Backtrace provides a turn-key debugging platforms for capturing application state at time of error, whether it is a run-time one or a fatal crash condition. One of the first areas we have focused on since starting the company is improving the foundational technology behind modern symbolic debuggers. This is being achieved with a new debugger designed for automated analysis, that is called ptrace .

This articles provides a brief overview of the features of the Backtrace debugger. It is the recommended mechanism for integrating x86-64 applications and kernels running on Linux, FreeBSD and IllumOS. For other platforms, Backtrace provides native support for minidump and integrates seamlessly into popular crash reporting libraries such as Google Breakpad and Google Crashpad.

Motivation

The Backtrace debugger improves root cause investigation of application errors in natively compiled software.
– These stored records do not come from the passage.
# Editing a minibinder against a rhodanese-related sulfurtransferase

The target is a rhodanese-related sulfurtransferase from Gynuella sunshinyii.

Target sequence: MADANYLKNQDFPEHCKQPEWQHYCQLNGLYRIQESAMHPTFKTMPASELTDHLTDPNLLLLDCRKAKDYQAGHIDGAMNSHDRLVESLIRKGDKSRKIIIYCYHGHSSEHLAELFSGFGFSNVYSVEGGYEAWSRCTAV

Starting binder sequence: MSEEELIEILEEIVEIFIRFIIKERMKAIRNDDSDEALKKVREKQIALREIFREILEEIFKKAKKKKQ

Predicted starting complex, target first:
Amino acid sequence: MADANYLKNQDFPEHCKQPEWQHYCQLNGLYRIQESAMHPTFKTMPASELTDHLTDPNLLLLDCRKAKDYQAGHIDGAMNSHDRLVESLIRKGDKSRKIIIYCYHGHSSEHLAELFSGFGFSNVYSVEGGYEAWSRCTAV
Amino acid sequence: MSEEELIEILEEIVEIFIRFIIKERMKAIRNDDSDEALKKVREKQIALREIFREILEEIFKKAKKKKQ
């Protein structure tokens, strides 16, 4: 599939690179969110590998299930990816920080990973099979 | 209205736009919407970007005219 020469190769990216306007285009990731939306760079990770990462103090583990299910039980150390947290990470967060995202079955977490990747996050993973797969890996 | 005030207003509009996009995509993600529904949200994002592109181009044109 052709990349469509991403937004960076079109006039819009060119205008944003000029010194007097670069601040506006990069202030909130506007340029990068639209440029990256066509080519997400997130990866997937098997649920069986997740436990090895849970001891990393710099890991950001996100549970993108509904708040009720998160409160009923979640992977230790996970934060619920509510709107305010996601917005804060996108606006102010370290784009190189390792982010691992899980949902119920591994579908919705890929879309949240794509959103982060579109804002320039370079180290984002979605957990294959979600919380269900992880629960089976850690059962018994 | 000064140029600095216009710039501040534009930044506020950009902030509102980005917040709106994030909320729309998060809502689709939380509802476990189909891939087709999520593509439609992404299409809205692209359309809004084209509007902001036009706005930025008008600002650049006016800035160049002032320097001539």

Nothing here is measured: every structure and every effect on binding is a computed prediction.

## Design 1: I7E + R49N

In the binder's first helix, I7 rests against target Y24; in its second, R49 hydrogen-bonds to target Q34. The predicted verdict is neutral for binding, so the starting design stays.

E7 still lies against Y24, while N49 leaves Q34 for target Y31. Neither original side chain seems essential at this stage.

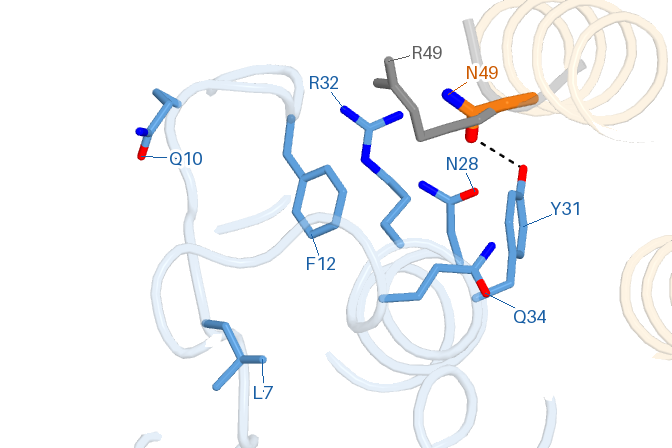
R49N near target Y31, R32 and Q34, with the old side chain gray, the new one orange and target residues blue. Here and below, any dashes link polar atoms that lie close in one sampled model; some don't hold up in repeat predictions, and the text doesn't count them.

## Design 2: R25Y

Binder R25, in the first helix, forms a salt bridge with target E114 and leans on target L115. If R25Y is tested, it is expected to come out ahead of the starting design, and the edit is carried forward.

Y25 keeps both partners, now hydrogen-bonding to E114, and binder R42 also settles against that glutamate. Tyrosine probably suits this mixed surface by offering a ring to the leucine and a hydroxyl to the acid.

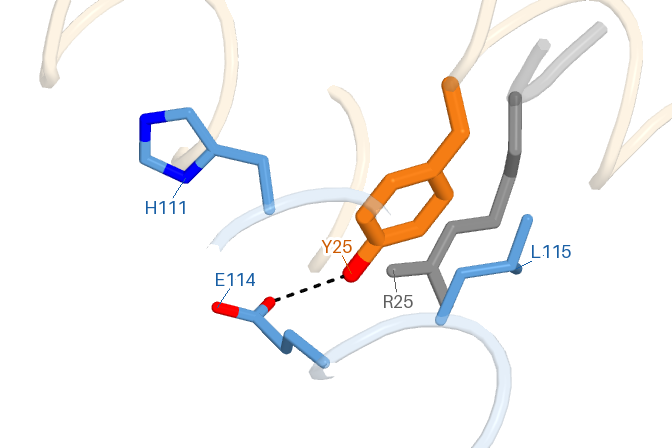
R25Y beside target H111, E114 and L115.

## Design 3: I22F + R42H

The design and development was motivated by several key problem areas with existing crash analysis and aggregation technologies including: data access and size, performance and mean time to resolution.

DATA ACCESS AND SIZE

Many modern systems rely on raw memory dumps for the purposes of capturing application state and is a central part of the post-mortem workflow. A core dump includes vital information such as]application memory, allowing a symbolic debugger to reconstitute variable values, callstacks and more.

Unfortunately, core dumps are large. For a lot of workloads, it is not feasible to ship these core dumps off to other systems or even generate one. Backtrace customers have workloads ranging from 24GB of RSS to 500GB+.

In order for a traditional symbolic debugger to reconstitute application state in human readable form, a core dump also requires access to the right debug symbols. Infrastructure is required to manage and download these symbols, or otherwise, developers are required access to the particular machine with the core dump.

This infrastructure requires engineering time for development and maintenance. Absent this infrastructure, developers require direct access to faulting machines, which represents a security risk and is an inefficient process.

Backtrace solves this with a self-contained structured snapshot format that has no reliance on debug symbols after snapshot generation. The size of the snapshot format is orders of magnitude smaller than a typical core dump. It is also possible to generate a snapshot of live processes, foregoing core dump generation entirely. The Backtrace debugger performs automated analysis on the state of the application and will heuristically attempt to include the variables relevant to the fault.

PERFORMANCE

There are two components impacting performance of application recovery in a post-mortem state. One is memory dump generation and the other is symbolic analysis for extracting a callstack and application state. 

Let us compare the performance of the Backtrace debugger to that of GDB and LLDB on a complex C++ project, such as Google Chrome. In this experiment, we are using Chromium 35.0.1916.144 with 466 mapped segments and 1 thread. There is approximately 2.6GB worth of debug data in a single executable here. We will request a backtrace of a running process.

GDB takes 2.6GB of resident memory and 54 seconds.
LLDB takes 3.0GB of resident memory and 130 seconds.
Backtrace takes 0.46GB of resident memory and 00.61 seconds.

This demonstrates complexity as the size of debug information scales. Performance is also affected as the number of memory segments and threads scale. Below is a comparison of Backtrace with and without variables (bt  and bt-nv  respectively) compared to GDB, LLDB and Glider below.

The memory dump generation process can be avoided all-together by having Backtrace snapshot live processes, only generating a full dump on disk if necessary.  As far as debugger performance is concerned, the Backtrace debugger is orders of magnitude faster than industry-standard debuggers such as GDB and LLDB. This performance allows for faster recovery times and enables the debugger to perform additional analysis.

MEAN TIME TO RESOLUTION

Your traditional symbolic debugger relies on the engineer asking the right question in order to identify the root cause. There are many important details in post-mortem state, that if identified, greatly accelerate root cause investigation. Unfortunately, if application state is complex or domain expertise is lacking in an area, it is easy to miss these details.

The Backtrace debugger automatically analyzes variables, memory, executable code and more in order to highlight important that reduces time to resolution. Learn more in the automated analysis article located here.

TRIAGE AND PRIORITIZATION

Backtrace will automatically analyze application memory, executable state and more to highlight important clues on variables, registers and other process state. These in turn will inform classifiers such as security  and more, in order to help better understand impact beyond simple deduplicated error counts. For example, perhaps a unique crash has 1 occurrence in a month but is actually a security problem. Classifiers help ensure this crucial signal is not missed.

By attaching classifiers to faults, Backtrace allows you to prioritize beyond simple deduplicated counts, factoring in the potential risk factor of a bug.